The model does have some serious “holes” in the construction, though, namely above the front doors and at the bottom of the tower. I blocked the tower with a bit of card stock and a wad of butyl tape, and actually left the holes above the flat doors because I thought the light radiating through there looked like a recessed stoop light.

frontinsideI glued this model and tore it back apart several times in the process of building it, so my corners were not as nicely flush as I would have liked them to be. Other weak spots in the model like where the doors are connected and especially the corner door were very helpfully reinforced by the butyl tape.

When I was testing the cathedral, I stuck a flashlight underneath it and rested it on some tea cups to get the effect without having to hold it. That was not going to work for this model due to both the size and relative fragility. Additionally, it would be nice to get a better idea of how it looks with lighting and sitting flush with the table to avoid the ‘launching rocket’ effect.

I happened to come across these little guys in a checkout aisle:


They’re about an inch by an inch and a half and have a click on/off so I can set them down. The light is a little directional and stronger than model lighting, I’m sure, but they’ve proven quite handy for testing so far! The following photos were all taken using them positioned upright underneath, and a mostly-dark basement…




That looks pretty cool. I particularly like the roof-at-night one, but I’m excited about my “custom roof.” There is a lot of opportunity for customizing the lighting in here by either building internal walls or blacking out select windows, or both. I left the entire inside open for now, so the final owner could light or not as he chose.

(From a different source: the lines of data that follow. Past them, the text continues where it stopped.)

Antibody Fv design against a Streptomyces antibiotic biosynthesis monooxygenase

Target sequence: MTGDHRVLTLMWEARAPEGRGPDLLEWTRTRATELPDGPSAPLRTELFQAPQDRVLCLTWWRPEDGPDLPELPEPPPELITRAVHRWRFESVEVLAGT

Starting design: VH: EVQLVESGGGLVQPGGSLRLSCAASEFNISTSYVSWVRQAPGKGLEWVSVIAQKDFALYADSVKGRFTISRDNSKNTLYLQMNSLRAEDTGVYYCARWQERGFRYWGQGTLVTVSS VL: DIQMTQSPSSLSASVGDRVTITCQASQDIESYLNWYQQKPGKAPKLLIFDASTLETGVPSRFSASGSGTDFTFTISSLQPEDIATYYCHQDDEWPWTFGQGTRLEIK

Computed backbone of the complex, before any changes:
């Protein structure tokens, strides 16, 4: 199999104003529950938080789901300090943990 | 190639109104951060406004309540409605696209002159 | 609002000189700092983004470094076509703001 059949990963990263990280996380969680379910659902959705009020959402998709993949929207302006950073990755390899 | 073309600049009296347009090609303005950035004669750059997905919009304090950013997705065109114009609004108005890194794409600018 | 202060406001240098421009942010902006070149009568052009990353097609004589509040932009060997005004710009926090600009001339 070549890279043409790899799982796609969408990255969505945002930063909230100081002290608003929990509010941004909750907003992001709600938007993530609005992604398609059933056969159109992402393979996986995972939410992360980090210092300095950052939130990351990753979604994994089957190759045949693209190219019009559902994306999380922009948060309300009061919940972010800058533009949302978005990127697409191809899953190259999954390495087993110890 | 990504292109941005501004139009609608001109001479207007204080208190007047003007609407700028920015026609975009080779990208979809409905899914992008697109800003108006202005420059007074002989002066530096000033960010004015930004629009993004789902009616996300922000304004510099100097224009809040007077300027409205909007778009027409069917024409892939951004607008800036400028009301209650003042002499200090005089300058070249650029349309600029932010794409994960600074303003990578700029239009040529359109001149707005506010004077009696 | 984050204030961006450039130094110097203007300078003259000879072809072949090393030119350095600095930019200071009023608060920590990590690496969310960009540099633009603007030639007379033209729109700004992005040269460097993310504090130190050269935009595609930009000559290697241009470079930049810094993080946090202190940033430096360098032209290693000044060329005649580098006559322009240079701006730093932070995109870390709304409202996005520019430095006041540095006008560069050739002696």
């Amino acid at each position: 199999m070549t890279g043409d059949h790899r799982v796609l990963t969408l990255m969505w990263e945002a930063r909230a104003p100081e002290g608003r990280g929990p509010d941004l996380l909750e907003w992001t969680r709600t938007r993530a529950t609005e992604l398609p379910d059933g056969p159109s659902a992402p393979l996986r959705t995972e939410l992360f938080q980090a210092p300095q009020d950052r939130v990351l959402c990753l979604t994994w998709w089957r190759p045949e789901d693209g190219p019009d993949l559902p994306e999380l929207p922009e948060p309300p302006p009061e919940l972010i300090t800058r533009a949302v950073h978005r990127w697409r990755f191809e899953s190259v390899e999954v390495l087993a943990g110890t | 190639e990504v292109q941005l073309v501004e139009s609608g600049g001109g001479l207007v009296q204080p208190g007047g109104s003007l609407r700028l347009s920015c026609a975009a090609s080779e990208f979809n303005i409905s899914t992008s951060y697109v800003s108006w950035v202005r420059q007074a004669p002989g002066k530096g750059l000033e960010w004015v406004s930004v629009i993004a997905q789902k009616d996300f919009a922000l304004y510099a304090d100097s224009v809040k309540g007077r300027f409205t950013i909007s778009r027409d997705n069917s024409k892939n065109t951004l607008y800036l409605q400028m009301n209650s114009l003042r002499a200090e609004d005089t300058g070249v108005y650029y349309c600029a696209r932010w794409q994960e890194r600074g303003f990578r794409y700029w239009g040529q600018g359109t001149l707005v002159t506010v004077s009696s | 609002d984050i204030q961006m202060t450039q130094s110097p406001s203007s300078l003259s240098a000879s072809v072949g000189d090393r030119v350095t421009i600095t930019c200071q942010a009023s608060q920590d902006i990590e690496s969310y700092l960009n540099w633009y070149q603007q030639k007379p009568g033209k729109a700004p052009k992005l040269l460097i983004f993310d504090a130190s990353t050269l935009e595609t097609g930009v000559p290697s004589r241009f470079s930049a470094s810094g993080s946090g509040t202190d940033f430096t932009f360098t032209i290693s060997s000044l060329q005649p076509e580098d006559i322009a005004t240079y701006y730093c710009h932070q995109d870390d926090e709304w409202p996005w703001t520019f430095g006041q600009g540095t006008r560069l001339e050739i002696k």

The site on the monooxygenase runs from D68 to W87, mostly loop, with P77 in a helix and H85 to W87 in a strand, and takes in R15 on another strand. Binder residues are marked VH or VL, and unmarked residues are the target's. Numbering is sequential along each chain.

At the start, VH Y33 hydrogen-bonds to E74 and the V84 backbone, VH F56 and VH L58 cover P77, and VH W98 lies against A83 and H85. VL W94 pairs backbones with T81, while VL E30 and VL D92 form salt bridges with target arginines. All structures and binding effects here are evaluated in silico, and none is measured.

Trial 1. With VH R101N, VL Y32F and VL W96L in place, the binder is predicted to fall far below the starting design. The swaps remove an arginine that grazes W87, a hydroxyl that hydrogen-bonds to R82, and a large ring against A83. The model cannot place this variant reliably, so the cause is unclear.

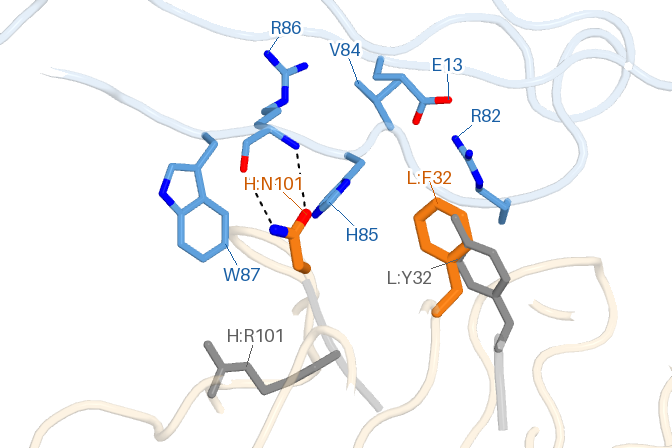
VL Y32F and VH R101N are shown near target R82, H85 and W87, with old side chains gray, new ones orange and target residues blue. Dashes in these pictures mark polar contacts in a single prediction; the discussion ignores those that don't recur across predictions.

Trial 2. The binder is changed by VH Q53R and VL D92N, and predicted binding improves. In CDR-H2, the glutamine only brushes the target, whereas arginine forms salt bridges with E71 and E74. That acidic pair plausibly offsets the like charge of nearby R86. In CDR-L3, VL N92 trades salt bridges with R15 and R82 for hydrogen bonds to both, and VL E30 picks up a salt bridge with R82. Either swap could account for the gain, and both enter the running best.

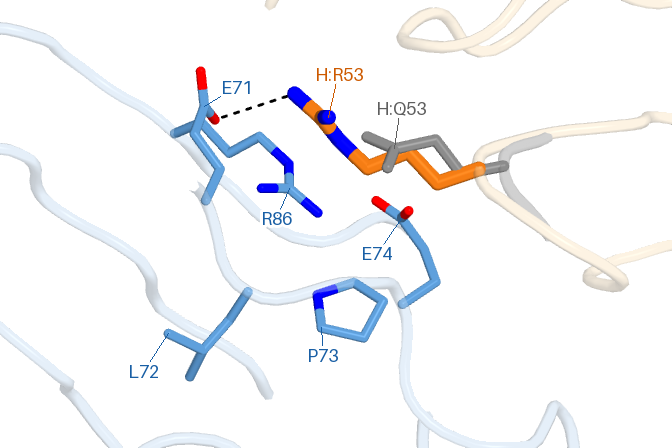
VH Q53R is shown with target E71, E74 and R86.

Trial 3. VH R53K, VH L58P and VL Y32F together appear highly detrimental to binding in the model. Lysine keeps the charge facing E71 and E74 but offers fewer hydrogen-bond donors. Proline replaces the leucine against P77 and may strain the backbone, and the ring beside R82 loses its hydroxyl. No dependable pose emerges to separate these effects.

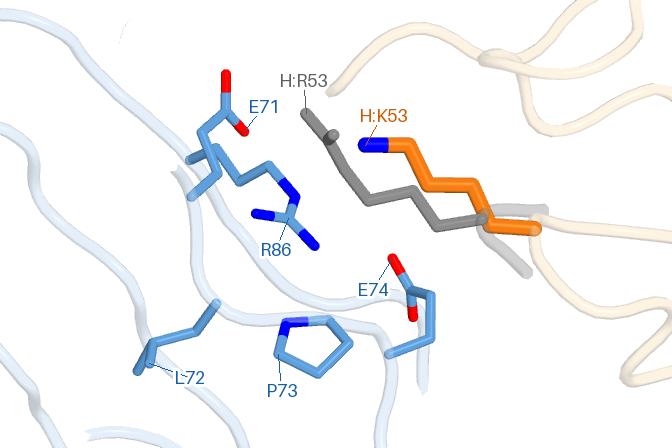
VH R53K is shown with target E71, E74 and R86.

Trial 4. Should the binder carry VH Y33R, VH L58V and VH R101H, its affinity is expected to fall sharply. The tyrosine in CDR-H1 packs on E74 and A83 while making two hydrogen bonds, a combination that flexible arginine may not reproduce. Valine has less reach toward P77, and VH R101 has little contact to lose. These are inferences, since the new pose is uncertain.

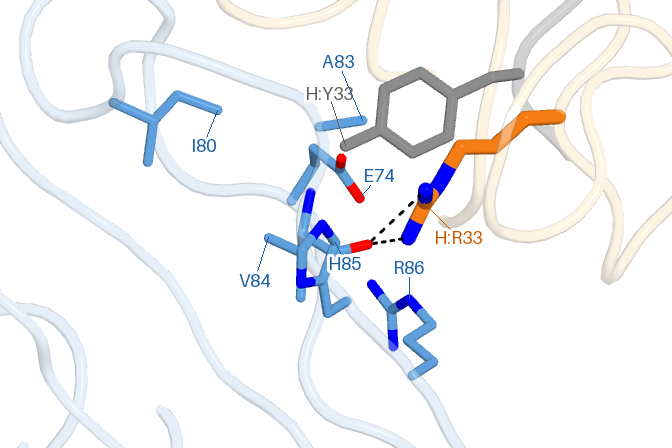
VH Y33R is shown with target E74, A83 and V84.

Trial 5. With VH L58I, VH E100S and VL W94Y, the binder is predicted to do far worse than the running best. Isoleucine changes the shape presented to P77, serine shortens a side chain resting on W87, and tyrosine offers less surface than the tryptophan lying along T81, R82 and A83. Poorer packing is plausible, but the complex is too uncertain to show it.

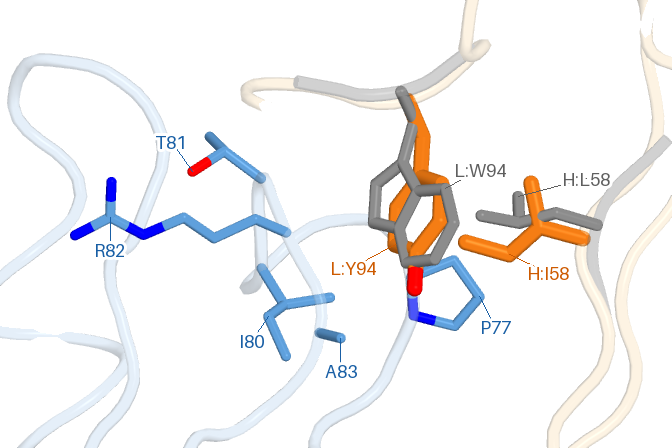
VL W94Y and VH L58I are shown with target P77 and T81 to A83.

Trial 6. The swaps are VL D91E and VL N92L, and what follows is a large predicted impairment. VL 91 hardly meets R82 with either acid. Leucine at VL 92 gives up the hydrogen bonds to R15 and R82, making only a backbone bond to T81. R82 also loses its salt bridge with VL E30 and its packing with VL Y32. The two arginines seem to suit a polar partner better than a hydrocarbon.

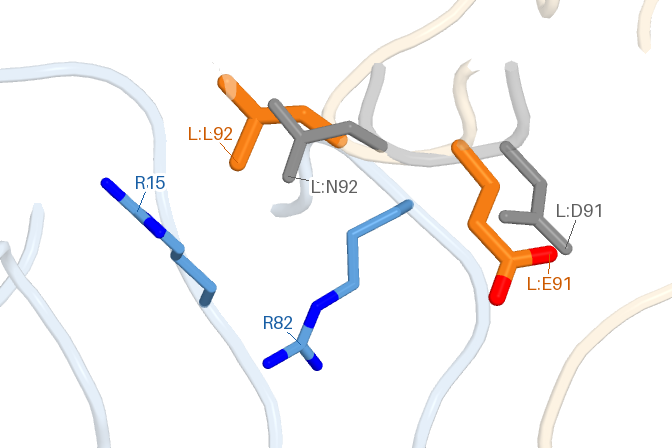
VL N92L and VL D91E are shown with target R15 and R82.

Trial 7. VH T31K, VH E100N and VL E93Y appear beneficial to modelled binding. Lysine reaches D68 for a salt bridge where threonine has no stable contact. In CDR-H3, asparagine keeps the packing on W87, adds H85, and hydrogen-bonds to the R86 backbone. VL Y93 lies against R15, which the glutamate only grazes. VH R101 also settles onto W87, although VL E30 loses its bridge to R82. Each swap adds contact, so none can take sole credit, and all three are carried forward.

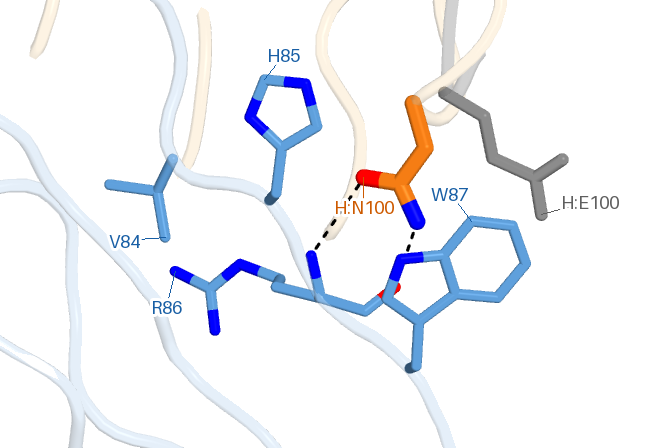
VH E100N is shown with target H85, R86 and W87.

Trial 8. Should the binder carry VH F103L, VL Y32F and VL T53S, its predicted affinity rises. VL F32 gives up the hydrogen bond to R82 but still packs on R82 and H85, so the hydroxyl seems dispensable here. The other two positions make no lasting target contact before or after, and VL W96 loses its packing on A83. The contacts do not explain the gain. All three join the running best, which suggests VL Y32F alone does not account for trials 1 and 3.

You’ll also notice my attempt at both custom window decoration and stained glass. I’m not enormously pleased with these, but they’re not glued in, just tucked in place, so they can be removed easily enough if unwanted. I would like the stained glass to be a lot more brilliant, and think the lettering could do with a more substantial look as well. Next time, I think I’ll try printing the transparency twice. I can’t make the original any darker. The best situation would be to be able to print it with some sort of paint or plastic, I suppose, but I do what I can with what I have.

Highlighting the lollipops was achieved by painting the backside of the transparency with white acrylic (like you do for signs painted on glass in the real world) and the lettering really needs it as well, but I simply don’t have the steadiness of hand to back-paint typeface that small!

Slowly but surely, I’m getting the hang of doing a model up “right!”